• Exercise directions
The pictures are to be omitted when the entries are reproduced exactly.
::::
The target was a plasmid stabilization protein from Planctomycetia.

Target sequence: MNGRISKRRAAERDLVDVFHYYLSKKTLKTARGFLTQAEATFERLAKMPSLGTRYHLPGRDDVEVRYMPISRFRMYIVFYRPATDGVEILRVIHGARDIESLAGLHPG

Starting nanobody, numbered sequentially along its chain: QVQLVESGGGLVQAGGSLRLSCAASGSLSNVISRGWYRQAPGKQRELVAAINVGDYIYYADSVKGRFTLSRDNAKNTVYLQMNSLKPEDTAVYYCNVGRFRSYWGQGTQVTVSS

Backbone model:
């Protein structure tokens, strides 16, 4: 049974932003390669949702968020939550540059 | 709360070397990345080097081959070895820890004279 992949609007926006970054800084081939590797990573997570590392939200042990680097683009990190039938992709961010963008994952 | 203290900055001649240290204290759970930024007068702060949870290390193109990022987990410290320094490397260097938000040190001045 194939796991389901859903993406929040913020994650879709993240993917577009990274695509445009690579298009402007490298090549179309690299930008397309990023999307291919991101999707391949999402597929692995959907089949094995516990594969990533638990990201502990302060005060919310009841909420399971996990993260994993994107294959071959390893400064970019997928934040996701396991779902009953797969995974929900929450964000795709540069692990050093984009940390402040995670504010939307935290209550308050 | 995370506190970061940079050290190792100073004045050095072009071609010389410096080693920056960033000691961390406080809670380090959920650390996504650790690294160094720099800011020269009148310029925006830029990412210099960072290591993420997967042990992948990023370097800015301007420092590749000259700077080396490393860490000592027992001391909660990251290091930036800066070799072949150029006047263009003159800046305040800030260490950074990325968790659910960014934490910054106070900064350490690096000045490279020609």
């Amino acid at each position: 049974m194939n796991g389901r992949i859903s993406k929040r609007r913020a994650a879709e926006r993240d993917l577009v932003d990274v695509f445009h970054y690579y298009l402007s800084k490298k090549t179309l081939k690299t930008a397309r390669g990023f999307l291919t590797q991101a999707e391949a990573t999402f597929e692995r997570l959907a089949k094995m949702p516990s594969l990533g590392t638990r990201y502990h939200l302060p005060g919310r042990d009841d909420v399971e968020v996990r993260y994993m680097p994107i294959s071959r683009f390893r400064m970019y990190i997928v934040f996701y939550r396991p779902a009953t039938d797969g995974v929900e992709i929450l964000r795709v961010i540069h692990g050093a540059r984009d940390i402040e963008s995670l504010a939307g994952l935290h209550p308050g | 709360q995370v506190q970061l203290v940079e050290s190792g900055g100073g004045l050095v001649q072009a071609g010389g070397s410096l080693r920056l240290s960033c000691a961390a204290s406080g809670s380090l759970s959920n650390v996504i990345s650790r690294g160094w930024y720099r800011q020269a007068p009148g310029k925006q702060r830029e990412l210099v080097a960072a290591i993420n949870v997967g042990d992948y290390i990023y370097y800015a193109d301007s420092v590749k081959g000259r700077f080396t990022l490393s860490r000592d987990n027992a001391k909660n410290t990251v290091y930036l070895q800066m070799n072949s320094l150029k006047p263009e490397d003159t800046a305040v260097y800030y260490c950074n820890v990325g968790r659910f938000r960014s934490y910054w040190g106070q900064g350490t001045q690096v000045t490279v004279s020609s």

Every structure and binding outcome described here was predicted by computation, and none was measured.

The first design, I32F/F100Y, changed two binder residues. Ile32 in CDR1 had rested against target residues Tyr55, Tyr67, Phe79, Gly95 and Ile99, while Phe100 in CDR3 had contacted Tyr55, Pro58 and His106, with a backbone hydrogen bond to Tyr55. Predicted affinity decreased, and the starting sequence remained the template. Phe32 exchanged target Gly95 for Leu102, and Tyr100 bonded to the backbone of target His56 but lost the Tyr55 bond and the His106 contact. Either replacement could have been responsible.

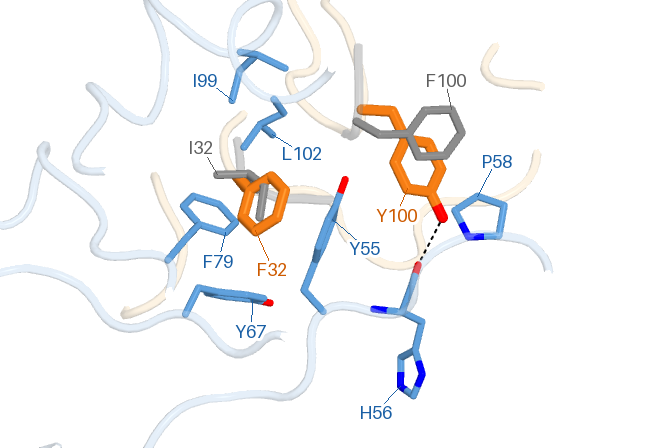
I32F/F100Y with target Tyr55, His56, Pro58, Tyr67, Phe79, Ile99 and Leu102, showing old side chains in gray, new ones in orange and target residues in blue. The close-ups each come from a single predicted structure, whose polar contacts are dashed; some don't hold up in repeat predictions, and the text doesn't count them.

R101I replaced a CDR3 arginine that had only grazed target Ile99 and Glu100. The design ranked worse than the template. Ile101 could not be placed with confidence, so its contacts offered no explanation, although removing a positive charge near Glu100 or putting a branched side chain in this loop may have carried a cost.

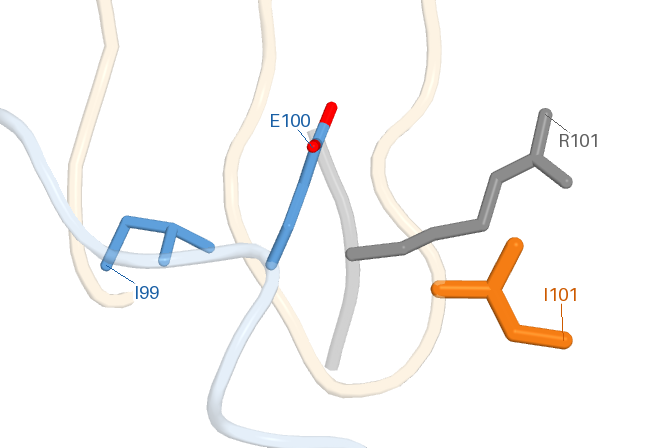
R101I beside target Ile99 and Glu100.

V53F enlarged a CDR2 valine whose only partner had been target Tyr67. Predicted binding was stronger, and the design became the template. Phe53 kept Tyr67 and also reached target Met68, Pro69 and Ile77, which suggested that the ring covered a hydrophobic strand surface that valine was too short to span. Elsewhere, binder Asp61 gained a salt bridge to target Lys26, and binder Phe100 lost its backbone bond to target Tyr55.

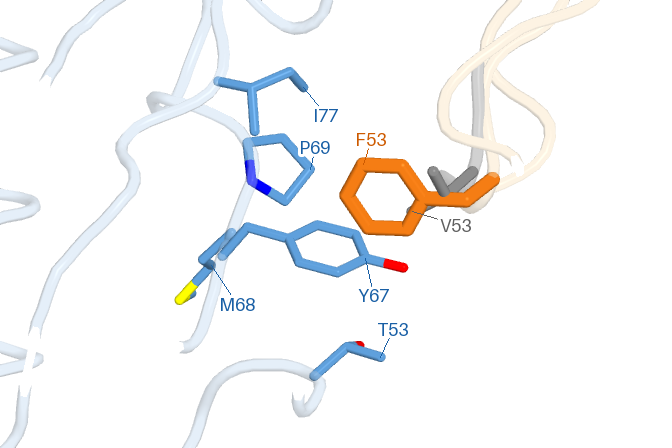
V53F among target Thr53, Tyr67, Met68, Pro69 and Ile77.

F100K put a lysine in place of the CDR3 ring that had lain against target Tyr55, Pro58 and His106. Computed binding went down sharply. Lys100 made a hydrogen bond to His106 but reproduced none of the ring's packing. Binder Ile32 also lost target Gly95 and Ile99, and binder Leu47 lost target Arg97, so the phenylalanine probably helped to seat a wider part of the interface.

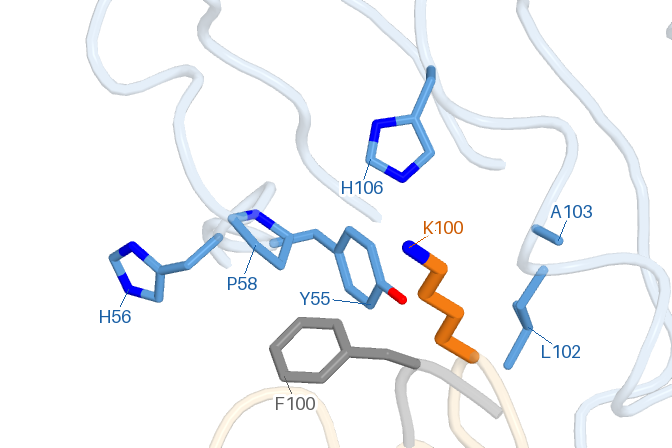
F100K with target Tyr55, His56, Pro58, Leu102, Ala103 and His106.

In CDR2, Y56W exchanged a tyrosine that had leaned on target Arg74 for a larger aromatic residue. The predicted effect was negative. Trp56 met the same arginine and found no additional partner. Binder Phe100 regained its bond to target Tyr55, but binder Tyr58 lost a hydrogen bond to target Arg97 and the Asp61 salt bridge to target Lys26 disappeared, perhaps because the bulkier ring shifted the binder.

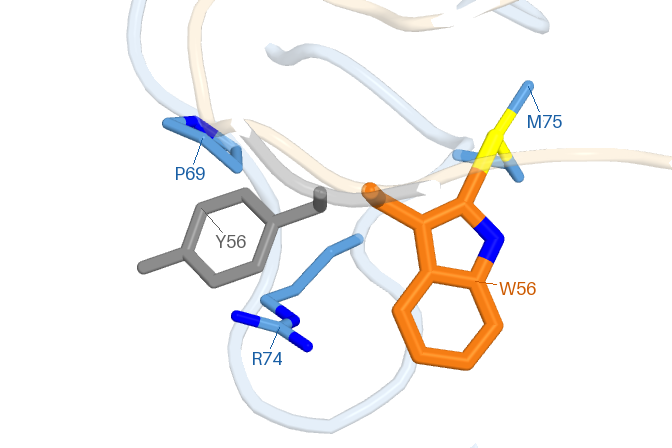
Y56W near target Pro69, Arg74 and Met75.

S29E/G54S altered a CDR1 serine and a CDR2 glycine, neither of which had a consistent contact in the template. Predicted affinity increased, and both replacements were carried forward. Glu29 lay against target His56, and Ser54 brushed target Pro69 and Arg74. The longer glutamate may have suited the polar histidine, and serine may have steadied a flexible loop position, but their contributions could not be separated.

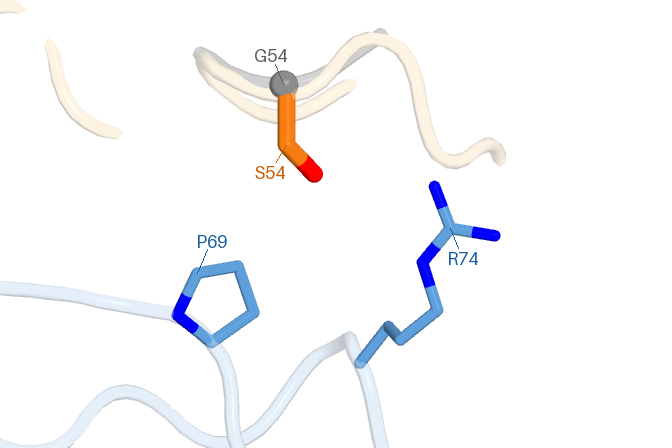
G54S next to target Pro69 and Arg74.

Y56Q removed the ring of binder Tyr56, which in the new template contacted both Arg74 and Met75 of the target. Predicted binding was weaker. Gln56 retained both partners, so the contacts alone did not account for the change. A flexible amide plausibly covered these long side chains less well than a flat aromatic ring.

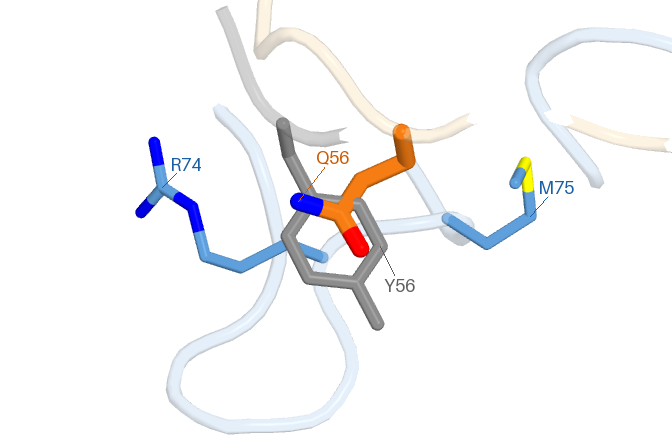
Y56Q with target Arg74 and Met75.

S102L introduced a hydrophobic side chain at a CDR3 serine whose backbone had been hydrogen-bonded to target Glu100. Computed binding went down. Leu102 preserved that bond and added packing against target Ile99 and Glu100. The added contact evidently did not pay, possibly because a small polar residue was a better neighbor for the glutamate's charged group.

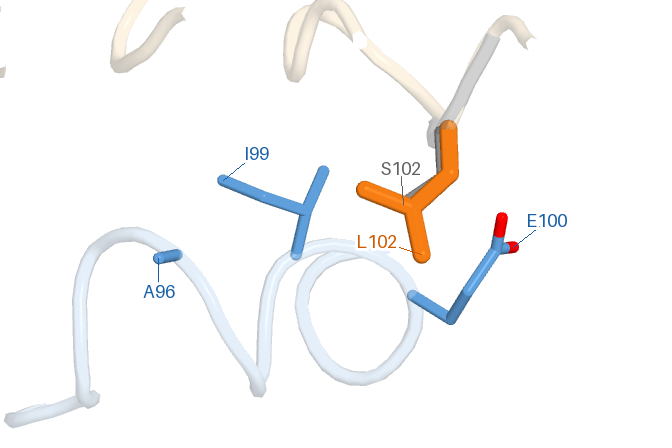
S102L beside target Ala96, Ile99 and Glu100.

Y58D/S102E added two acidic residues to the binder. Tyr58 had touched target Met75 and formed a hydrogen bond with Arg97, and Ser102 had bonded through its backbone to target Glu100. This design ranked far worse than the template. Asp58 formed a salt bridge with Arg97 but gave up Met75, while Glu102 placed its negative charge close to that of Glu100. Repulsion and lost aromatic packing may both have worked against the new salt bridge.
::::
• Answer to this exercise
The target was a plasmid stabilization protein from Planctomycetia.

Target sequence: MNGRISKRRAAERDLVDVFHYYLSKKTLKTARGFLTQAEATFERLAKMPSLGTRYHLPGRDDVEVRYMPISRFRMYIVFYRPATDGVEILRVIHGARDIESLAGLHPG

Starting nanobody, numbered sequentially along its chain: QVQLVESGGGLVQAGGSLRLSCAASGSLSNVISRGWYRQAPGKQRELVAAINVGDYIYYADSVKGRFTLSRDNAKNTVYLQMNSLKPEDTAVYYCNVGRFRSYWGQGTQVTVSS

Backbone model:
């Protein structure tokens, strides 16, 4: 049974932003390669949702968020939550540059 | 709360070397990345080097081959070895820890004279 992949609007926006970054800084081939590797990573997570590392939200042990680097683009990190039938992709961010963008994952 | 203290900055001649240290204290759970930024007068702060949870290390193109990022987990410290320094490397260097938000040190001045 194939796991389901859903993406929040913020994650879709993240993917577009990274695509445009690579298009402007490298090549179309690299930008397309990023999307291919991101999707391949999402597929692995959907089949094995516990594969990533638990990201502990302060005060919310009841909420399971996990993260994993994107294959071959390893400064970019997928934040996701396991779902009953797969995974929900929450964000795709540069692990050093984009940390402040995670504010939307935290209550308050 | 995370506190970061940079050290190792100073004045050095072009071609010389410096080693920056960033000691961390406080809670380090959920650390996504650790690294160094720099800011020269009148310029925006830029990412210099960072290591993420997967042990992948990023370097800015301007420092590749000259700077080396490393860490000592027992001391909660990251290091930036800066070799072949150029006047263009003159800046305040800030260490950074990325968790659910960014934490910054106070900064350490690096000045490279020609």
């Amino acid at each position: 049974m194939n796991g389901r992949i859903s993406k929040r609007r913020a994650a879709e926006r993240d993917l577009v932003d990274v695509f445009h970054y690579y298009l402007s800084k490298k090549t179309l081939k690299t930008a397309r390669g990023f999307l291919t590797q991101a999707e391949a990573t999402f597929e692995r997570l959907a089949k094995m949702p516990s594969l990533g590392t638990r990201y502990h939200l302060p005060g919310r042990d009841d909420v399971e968020v996990r993260y994993m680097p994107i294959s071959r683009f390893r400064m970019y990190i997928v934040f996701y939550r396991p779902a009953t039938d797969g995974v929900e992709i929450l964000r795709v961010i540069h692990g050093a540059r984009d940390i402040e963008s995670l504010a939307g994952l935290h209550p308050g | 709360q995370v506190q970061l203290v940079e050290s190792g900055g100073g004045l050095v001649q072009a071609g010389g070397s410096l080693r920056l240290s960033c000691a961390a204290s406080g809670s380090l759970s959920n650390v996504i990345s650790r690294g160094w930024y720099r800011q020269a007068p009148g310029k925006q702060r830029e990412l210099v080097a960072a290591i993420n949870v997967g042990d992948y290390i990023y370097y800015a193109d301007s420092v590749k081959g000259r700077f080396t990022l490393s860490r000592d987990n027992a001391k909660n410290t990251v290091y930036l070895q800066m070799n072949s320094l150029k006047p263009e490397d003159t800046a305040v260097y800030y260490c950074n820890v990325g968790r659910f938000r960014s934490y910054w040190g106070q900064g350490t001045q690096v000045t490279v004279s020609s």

Every structure and binding outcome described here was predicted by computation, and none was measured.

The first design, I32F/F100Y, changed two binder residues. Ile32 in CDR1 had rested against target residues Tyr55, Tyr67, Phe79, Gly95 and Ile99, while Phe100 in CDR3 had contacted Tyr55, Pro58 and His106, with a backbone hydrogen bond to Tyr55. Predicted affinity decreased, and the starting sequence remained the template. Phe32 exchanged target Gly95 for Leu102, and Tyr100 bonded to the backbone of target His56 but lost the Tyr55 bond and the His106 contact. Either replacement could have been responsible.

I32F/F100Y with target Tyr55, His56, Pro58, Tyr67, Phe79, Ile99 and Leu102, showing old side chains in gray, new ones in orange and target residues in blue. The close-ups each come from a single predicted structure, whose polar contacts are dashed; some don't hold up in repeat predictions, and the text doesn't count them.

R101I replaced a CDR3 arginine that had only grazed target Ile99 and Glu100. The design ranked worse than the template. Ile101 could not be placed with confidence, so its contacts offered no explanation, although removing a positive charge near Glu100 or putting a branched side chain in this loop may have carried a cost.

R101I beside target Ile99 and Glu100.

V53F enlarged a CDR2 valine whose only partner had been target Tyr67. Predicted binding was stronger, and the design became the template. Phe53 kept Tyr67 and also reached target Met68, Pro69 and Ile77, which suggested that the ring covered a hydrophobic strand surface that valine was too short to span. Elsewhere, binder Asp61 gained a salt bridge to target Lys26, and binder Phe100 lost its backbone bond to target Tyr55.

V53F among target Thr53, Tyr67, Met68, Pro69 and Ile77.

F100K put a lysine in place of the CDR3 ring that had lain against target Tyr55, Pro58 and His106. Computed binding went down sharply. Lys100 made a hydrogen bond to His106 but reproduced none of the ring's packing. Binder Ile32 also lost target Gly95 and Ile99, and binder Leu47 lost target Arg97, so the phenylalanine probably helped to seat a wider part of the interface.

F100K with target Tyr55, His56, Pro58, Leu102, Ala103 and His106.

In CDR2, Y56W exchanged a tyrosine that had leaned on target Arg74 for a larger aromatic residue. The predicted effect was negative. Trp56 met the same arginine and found no additional partner. Binder Phe100 regained its bond to target Tyr55, but binder Tyr58 lost a hydrogen bond to target Arg97 and the Asp61 salt bridge to target Lys26 disappeared, perhaps because the bulkier ring shifted the binder.

Y56W near target Pro69, Arg74 and Met75.

S29E/G54S altered a CDR1 serine and a CDR2 glycine, neither of which had a consistent contact in the template. Predicted affinity increased, and both replacements were carried forward. Glu29 lay against target His56, and Ser54 brushed target Pro69 and Arg74. The longer glutamate may have suited the polar histidine, and serine may have steadied a flexible loop position, but their contributions could not be separated.

G54S next to target Pro69 and Arg74.

Y56Q removed the ring of binder Tyr56, which in the new template contacted both Arg74 and Met75 of the target. Predicted binding was weaker. Gln56 retained both partners, so the contacts alone did not account for the change. A flexible amide plausibly covered these long side chains less well than a flat aromatic ring.

Y56Q with target Arg74 and Met75.

S102L introduced a hydrophobic side chain at a CDR3 serine whose backbone had been hydrogen-bonded to target Glu100. Computed binding went down. Leu102 preserved that bond and added packing against target Ile99 and Glu100. The added contact evidently did not pay, possibly because a small polar residue was a better neighbor for the glutamate's charged group.

S102L beside target Ala96, Ile99 and Glu100.

Y58D/S102E added two acidic residues to the binder. Tyr58 had touched target Met75 and formed a hydrogen bond with Arg97, and Ser102 had bonded through its backbone to target Glu100. This design ranked far worse than the template. Asp58 formed a salt bridge with Arg97 but gave up Met75, while Glu102 placed its negative charge close to that of Glu100. Repulsion and lost aromatic packing may both have worked against the new salt bridge.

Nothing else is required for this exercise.